Hypertension, which is associated with high mortality worldwide, can cause damage to some target organs, including the brain, heart, and kidney (Mensah et al., 2003). Left ventricular remodeling induced by hypertension is an independent cause of cardiac failure, sudden death, and myocardial infarction (Purushothaman et al., 2011). During the process of ventricular remodeling, myocardial hypertrophy and myocardial fibrosis occur (Ishizu et al., 2014), and energy metabolism, including carbohydrate and lipid metabolism, can be altered. Peroxisome proliferator-activated receptors (PPARs) participate in energy metabolism by regulating the transcription of certain genes (Kota et al., 2005). Although PPARα and PPARγ have different functions in lipid metabolism, both proteins play important roles in lipid and glucose metabolism in the cardiovascular system (Schiffrin, 2005, Van Bilsen and Van Nieuwenhoven, 2010). In addition, because PPARα and PPARγ regulate the inflammation process, which affects cardiovascular diseases, the roles of PPARα and PPARγ in inflammation regulation in the cardiovascular system have received considerable attention.
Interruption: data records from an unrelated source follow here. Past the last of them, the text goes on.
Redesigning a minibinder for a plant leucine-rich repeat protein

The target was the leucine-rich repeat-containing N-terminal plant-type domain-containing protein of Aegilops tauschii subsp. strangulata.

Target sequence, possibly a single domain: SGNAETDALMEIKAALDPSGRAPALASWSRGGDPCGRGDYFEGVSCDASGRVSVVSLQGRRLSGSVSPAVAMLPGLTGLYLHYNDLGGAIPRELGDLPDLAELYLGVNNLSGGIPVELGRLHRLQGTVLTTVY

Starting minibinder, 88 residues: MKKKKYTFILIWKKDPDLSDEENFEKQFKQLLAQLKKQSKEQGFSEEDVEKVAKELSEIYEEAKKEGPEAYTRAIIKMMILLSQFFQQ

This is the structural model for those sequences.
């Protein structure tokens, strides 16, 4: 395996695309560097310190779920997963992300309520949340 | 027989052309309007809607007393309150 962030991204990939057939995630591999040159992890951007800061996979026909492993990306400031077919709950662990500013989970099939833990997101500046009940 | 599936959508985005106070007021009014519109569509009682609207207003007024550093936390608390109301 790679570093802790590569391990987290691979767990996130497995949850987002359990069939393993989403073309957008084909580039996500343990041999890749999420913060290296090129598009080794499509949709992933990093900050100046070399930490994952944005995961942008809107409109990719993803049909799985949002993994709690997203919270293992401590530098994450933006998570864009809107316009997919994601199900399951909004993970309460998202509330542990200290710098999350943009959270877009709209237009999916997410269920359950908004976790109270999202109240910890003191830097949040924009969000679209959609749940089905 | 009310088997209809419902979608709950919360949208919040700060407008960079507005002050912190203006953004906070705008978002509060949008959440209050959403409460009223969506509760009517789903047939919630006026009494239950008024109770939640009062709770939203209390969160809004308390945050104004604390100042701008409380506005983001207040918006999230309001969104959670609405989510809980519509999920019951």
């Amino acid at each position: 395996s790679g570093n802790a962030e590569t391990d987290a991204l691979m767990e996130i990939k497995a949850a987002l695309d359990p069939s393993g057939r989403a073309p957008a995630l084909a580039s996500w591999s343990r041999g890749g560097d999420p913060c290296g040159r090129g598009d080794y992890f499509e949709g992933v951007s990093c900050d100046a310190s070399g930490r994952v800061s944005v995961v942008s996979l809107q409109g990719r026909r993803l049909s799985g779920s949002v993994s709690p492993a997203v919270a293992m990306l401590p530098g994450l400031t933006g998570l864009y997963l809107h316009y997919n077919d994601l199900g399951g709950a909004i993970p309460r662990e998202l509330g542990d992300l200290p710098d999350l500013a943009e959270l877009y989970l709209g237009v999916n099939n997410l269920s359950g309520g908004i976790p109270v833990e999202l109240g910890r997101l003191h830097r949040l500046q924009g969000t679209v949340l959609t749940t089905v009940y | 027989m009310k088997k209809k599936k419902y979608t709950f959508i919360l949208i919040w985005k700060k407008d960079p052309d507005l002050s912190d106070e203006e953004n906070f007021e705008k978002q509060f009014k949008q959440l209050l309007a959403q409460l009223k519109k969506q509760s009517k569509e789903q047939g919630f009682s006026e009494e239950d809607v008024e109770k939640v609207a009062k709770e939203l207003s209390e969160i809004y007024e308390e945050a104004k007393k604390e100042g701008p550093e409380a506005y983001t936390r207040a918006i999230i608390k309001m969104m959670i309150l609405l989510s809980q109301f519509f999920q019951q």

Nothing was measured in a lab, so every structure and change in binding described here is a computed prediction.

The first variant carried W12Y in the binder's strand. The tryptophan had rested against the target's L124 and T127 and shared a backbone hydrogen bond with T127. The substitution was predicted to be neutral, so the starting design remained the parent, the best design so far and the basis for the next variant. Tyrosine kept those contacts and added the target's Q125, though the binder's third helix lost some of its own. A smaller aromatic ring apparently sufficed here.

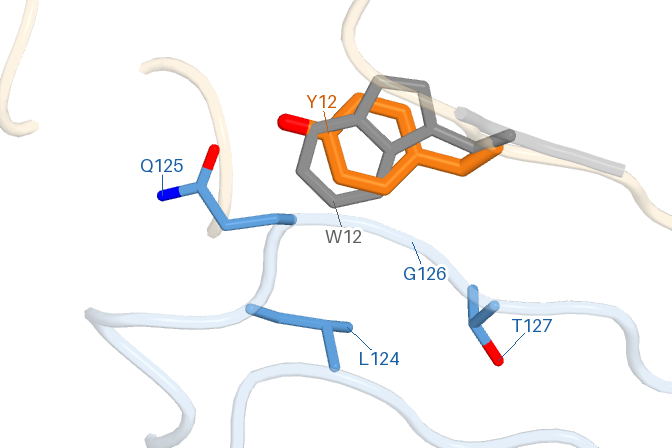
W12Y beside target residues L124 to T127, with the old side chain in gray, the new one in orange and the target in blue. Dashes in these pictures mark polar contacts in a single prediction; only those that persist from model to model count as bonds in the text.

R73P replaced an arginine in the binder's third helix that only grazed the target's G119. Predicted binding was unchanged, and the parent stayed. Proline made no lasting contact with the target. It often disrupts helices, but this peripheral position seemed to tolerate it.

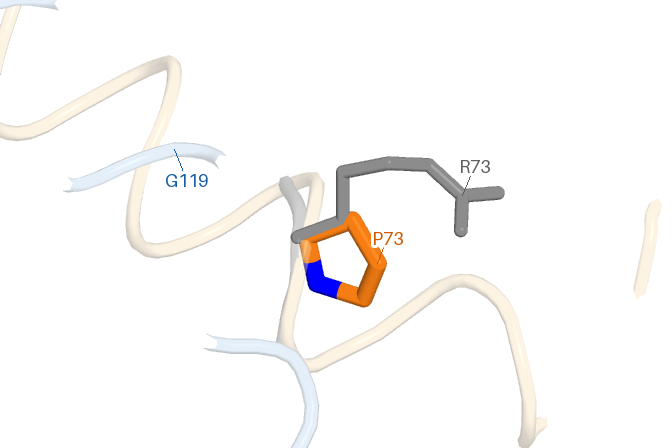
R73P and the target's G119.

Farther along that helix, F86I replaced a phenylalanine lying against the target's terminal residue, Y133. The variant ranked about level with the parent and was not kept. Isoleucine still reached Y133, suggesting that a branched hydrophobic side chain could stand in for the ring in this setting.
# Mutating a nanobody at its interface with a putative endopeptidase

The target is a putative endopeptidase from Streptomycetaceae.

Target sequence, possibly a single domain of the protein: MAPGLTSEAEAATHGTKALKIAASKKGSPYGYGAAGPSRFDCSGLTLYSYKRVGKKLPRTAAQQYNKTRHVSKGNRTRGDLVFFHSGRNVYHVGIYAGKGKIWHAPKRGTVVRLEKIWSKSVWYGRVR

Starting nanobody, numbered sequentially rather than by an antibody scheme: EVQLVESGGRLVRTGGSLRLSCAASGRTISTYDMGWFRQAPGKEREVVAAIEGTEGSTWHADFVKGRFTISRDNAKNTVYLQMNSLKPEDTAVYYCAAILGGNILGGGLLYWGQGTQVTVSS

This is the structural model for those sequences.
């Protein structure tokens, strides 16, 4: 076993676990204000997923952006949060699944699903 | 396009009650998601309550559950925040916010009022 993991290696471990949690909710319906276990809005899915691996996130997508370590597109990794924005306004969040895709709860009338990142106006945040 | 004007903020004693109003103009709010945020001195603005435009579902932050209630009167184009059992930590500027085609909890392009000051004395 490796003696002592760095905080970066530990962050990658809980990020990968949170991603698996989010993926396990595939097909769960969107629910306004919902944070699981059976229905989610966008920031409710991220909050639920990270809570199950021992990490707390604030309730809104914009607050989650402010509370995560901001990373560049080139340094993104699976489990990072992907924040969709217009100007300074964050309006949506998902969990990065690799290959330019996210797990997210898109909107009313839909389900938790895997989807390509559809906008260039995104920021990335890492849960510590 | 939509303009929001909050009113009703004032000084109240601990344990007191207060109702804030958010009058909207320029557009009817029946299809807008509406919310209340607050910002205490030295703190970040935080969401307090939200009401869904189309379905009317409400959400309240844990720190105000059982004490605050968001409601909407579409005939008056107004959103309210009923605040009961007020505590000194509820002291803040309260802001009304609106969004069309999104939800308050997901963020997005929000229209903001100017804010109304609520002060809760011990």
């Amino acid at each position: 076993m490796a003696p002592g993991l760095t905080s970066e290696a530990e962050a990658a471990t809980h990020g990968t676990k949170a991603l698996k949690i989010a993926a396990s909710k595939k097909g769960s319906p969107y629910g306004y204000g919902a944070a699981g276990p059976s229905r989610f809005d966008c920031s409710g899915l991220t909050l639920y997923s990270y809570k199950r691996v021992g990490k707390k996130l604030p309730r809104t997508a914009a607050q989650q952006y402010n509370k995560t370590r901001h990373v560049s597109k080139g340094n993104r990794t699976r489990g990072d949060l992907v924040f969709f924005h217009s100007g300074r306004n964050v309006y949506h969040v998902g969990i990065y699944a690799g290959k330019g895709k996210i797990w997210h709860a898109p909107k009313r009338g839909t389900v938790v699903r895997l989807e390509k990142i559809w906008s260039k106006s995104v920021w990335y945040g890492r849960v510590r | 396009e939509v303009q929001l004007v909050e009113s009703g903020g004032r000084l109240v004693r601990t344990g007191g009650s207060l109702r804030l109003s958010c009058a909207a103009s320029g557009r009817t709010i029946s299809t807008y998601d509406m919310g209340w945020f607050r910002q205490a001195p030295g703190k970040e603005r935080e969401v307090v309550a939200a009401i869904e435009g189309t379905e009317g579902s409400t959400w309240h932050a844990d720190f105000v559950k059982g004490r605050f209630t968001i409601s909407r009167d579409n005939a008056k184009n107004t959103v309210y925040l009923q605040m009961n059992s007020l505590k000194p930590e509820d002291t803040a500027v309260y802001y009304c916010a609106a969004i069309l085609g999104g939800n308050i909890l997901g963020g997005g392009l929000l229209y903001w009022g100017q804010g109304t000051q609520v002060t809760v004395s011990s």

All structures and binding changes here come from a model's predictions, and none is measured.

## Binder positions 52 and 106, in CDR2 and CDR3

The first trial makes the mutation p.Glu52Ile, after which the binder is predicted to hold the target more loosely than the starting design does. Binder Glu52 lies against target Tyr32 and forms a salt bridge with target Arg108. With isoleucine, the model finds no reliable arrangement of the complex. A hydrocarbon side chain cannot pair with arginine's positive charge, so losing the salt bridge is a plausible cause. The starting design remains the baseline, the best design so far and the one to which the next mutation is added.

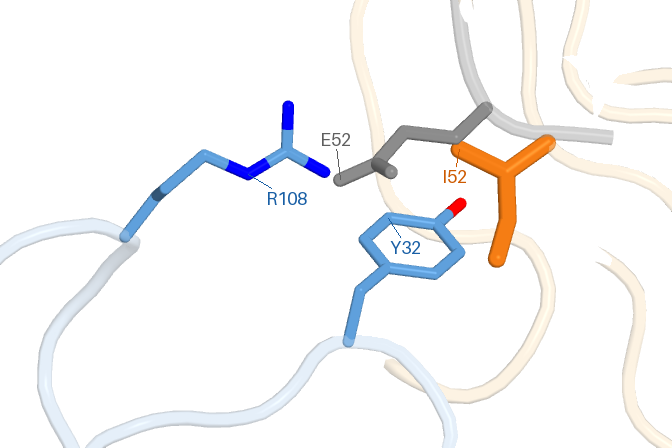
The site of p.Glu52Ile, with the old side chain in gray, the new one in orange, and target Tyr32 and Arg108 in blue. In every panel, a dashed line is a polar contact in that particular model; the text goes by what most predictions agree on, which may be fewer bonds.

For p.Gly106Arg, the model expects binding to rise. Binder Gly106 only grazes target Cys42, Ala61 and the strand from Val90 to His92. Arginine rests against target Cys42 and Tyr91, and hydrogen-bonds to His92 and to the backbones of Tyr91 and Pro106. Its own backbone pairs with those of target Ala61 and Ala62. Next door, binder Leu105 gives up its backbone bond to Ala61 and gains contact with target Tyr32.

Importantly, PPARα and PPARγ could be potential therapeutic targets for the treatment of cardiovascular diseases (Van Bilsen and Van Nieuwenhoven, 2010).

Functional foods have been developed to protect against cardiovascular diseases and treat hypertension (Majumder and Wu, 2015). To date, various bee products have been shown to exert cardioprotective effects through different mechanisms. Additionally, propolis, royal jelly, and bee venom are well-known healthcare foods and have been extensively studied in apitherapy. Although the chemical composition of propolis is affected by the origin and plant resources (Mishima et al., 2005), the properties of propolis always include antibacterial, anti-inflammatory, and anti-oxidative effects (Burdock, 1998). Moreover, propolis has been shown to have hypotensive and cardioprotective effects (Gogebakan al., 2012, Majieneet al., 2006, Silvaet al., 2015). Royal jelly is effective for protecting the reproductive system and exhibits anti-aging, anti-inflammatory, and antibacterial effects (Ramadan and Al-Ghamdi, 2012). A recent study showed that royal jelly administration has protective effects on paclitaxel-induced cardiotoxicity (Malekinejad et al., 2016). Additionally, gastrointestinal enzyme production by royal jelly shows antihypertensive effects in vitro (Matsui et al., 2002). Bee venom is a natural biological toxin; in addition to its traditional use as an anti-inflammatory, analgesic, immunoregulatory, and anticancer agent (Hwang al., 2015, Oršolić, 2012), bee venom can also elicit vasodilation effects and promote cardiac inotropy (Hutcheson and Griffith, 2000, Saleh and Saleh, 2011).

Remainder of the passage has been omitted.